Update Cancer Ther. 2007 Mar;2(1):19-31. doi: 10.1016/j.uct.2007.04.003.

Abstract

This article reviews recent preclinical and clinical advances in the use of pretargeting methods for the radioimmunodetection and radioimmunotherapy of cancer. Whereas directly-labeled antibodies, fragments, and subfragments (minibodies and other constructs) have shown promise in both imaging and therapy applications over the past 25 years, their clinical adoption has not fulfilled the original expectations due to either poor image resolution and contrast in scanning or insufficient radiation doses delivered selectively to tumors for therapy. Pretargeting involves the separation of the localization of tumor with an anticancer antibody from the subsequent delivery of the imaging or therapeutic radionuclide. This has shown improvements in both imaging and therapy by overcoming the limitations of conventional, or 1-step, radioimmunodetection or radioimmunotherapy.
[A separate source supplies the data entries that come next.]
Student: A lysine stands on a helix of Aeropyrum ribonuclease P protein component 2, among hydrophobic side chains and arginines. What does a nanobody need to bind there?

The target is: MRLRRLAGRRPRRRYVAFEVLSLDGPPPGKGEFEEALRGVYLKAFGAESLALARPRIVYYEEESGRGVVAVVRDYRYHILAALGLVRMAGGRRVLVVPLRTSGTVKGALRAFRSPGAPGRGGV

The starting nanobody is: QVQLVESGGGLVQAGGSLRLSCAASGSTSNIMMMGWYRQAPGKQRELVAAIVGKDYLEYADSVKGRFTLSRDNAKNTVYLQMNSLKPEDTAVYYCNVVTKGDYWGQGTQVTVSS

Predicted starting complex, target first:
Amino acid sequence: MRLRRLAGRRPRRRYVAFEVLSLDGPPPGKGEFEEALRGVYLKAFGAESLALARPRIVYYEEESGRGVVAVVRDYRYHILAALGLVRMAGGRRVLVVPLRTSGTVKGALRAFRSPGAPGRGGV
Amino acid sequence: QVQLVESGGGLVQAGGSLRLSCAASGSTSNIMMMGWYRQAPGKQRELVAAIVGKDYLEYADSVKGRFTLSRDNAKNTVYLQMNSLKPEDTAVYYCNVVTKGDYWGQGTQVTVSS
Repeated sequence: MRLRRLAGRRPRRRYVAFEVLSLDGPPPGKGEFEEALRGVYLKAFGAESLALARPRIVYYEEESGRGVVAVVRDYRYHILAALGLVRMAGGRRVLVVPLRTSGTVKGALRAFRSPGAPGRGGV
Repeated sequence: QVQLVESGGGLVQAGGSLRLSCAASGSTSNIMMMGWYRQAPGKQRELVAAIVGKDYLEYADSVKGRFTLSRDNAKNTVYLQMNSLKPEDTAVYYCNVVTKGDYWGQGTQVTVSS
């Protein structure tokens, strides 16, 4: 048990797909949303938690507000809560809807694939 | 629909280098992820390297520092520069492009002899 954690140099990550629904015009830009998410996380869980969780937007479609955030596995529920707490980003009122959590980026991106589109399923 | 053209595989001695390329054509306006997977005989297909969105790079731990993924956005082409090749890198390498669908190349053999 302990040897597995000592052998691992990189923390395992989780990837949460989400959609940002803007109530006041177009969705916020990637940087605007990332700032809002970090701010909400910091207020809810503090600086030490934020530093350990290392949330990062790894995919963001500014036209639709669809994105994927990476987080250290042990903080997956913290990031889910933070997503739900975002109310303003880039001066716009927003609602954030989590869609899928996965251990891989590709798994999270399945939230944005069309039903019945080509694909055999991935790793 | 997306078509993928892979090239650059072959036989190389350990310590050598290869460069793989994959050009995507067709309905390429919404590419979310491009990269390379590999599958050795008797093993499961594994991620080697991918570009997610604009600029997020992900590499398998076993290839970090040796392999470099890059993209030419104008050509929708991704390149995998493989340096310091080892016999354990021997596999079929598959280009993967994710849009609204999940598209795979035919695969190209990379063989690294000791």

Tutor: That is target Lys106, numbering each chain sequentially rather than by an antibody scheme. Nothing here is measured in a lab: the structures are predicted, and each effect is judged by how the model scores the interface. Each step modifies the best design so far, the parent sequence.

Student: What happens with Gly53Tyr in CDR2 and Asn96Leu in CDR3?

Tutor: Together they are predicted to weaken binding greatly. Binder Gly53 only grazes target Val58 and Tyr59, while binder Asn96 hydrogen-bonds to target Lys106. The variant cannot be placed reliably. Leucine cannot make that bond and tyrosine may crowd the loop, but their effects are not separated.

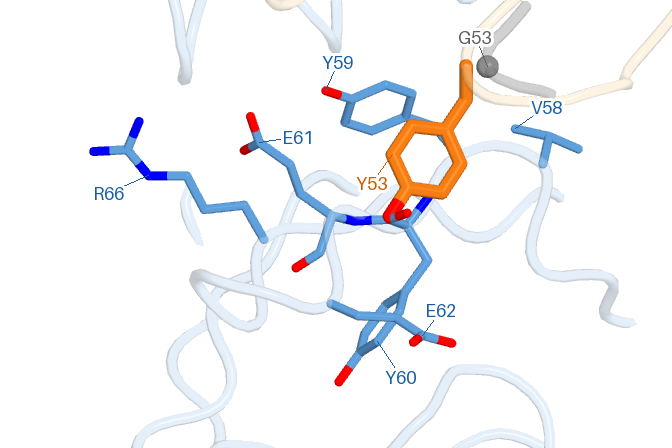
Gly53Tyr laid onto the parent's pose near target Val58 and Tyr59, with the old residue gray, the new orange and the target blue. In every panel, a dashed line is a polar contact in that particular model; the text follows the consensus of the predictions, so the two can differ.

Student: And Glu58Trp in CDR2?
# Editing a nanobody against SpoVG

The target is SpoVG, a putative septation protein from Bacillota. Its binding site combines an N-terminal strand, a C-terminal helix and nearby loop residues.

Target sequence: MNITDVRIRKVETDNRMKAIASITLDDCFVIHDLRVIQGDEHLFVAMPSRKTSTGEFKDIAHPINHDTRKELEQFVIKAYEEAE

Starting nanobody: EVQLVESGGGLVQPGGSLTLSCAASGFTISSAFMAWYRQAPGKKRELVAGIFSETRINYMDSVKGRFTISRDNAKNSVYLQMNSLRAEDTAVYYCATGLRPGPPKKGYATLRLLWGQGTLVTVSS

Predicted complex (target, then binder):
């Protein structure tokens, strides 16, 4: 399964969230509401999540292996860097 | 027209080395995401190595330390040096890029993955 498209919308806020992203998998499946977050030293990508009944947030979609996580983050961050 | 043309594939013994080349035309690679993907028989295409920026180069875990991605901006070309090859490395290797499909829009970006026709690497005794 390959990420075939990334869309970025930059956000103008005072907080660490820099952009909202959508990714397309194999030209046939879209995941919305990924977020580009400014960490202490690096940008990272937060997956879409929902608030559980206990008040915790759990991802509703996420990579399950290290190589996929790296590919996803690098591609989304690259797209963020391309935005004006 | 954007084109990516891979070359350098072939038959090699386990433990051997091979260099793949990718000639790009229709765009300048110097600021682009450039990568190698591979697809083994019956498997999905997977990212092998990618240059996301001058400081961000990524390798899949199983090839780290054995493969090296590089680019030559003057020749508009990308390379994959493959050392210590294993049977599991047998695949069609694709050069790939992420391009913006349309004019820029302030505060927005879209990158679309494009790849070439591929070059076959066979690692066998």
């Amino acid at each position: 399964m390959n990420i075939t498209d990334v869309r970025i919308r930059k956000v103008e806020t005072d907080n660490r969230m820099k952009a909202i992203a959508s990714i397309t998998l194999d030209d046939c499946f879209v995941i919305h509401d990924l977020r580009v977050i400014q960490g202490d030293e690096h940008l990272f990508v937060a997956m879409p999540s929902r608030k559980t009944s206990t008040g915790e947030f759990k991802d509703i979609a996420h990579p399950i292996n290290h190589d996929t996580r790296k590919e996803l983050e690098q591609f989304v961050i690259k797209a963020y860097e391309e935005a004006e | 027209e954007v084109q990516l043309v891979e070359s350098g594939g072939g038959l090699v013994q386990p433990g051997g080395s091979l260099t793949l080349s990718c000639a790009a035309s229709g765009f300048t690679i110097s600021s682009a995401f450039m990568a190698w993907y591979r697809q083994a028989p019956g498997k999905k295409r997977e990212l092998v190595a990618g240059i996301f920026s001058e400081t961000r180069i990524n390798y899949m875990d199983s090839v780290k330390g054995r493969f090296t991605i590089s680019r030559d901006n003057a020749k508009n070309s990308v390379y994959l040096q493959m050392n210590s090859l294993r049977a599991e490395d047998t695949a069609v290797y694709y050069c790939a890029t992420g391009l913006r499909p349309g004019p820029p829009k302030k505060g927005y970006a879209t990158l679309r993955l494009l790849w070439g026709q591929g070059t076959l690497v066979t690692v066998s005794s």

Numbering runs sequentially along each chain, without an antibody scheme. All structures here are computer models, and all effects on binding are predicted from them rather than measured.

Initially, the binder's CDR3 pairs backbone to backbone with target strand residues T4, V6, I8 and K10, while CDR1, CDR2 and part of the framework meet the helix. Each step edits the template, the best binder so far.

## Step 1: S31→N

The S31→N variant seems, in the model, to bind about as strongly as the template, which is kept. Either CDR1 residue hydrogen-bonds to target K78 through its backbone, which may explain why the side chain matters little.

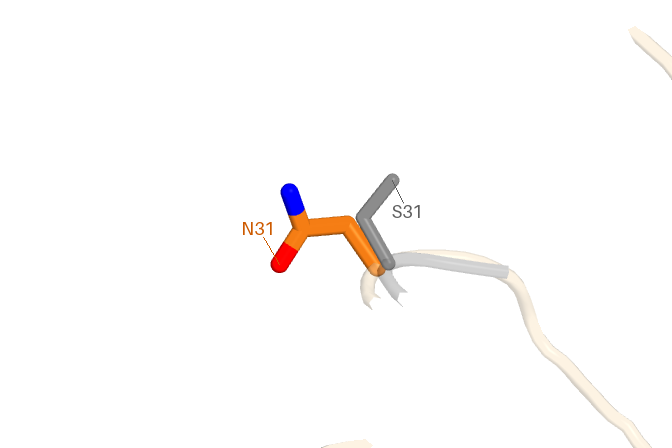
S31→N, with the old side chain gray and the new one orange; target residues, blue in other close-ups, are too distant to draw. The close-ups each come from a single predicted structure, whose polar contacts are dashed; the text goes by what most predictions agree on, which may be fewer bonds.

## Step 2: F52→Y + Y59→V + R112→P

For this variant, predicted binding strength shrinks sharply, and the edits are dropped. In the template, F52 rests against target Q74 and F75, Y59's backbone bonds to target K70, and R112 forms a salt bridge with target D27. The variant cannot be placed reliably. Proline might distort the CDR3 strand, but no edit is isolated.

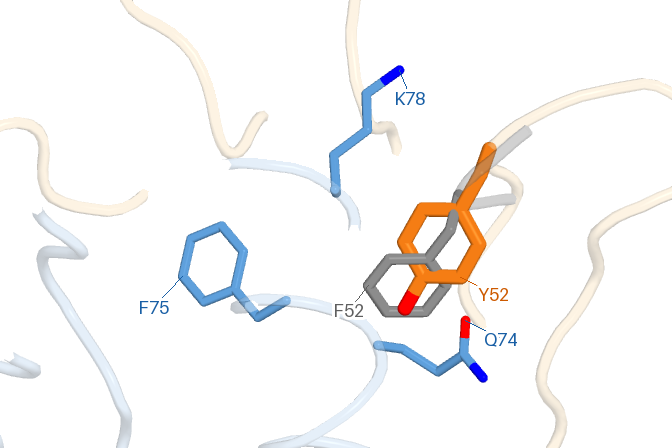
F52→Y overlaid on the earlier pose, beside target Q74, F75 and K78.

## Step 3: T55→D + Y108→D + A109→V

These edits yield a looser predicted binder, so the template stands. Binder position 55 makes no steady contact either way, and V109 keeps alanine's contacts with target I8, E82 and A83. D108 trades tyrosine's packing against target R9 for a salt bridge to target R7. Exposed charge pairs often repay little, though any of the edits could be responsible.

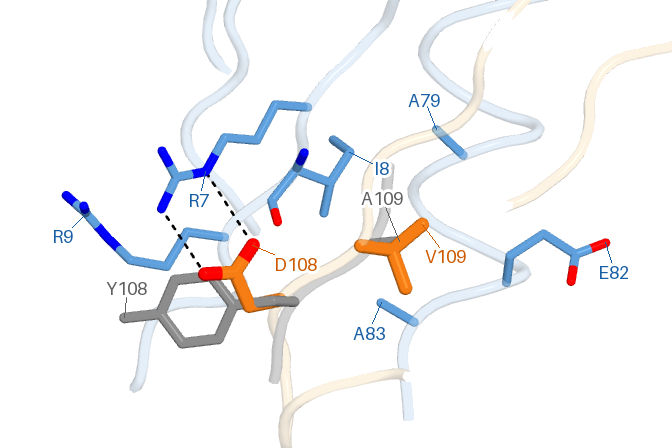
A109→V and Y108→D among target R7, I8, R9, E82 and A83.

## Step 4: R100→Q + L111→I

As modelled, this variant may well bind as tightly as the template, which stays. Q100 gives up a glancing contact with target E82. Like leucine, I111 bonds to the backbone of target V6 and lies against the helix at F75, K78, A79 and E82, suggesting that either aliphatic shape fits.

We focus herein on the use of bispecific antibodies followed by radiolabeled peptide haptens as a new modality of selective delivery of radionuclides for the imaging and therapy of cancer. Our particular emphasis in pretargeting is the use of bispecific trimeric (3 Fab's) recombinant constructs made by a modular method of antibody and protein engineering of fusion molecules called Dock and Lock (DNL).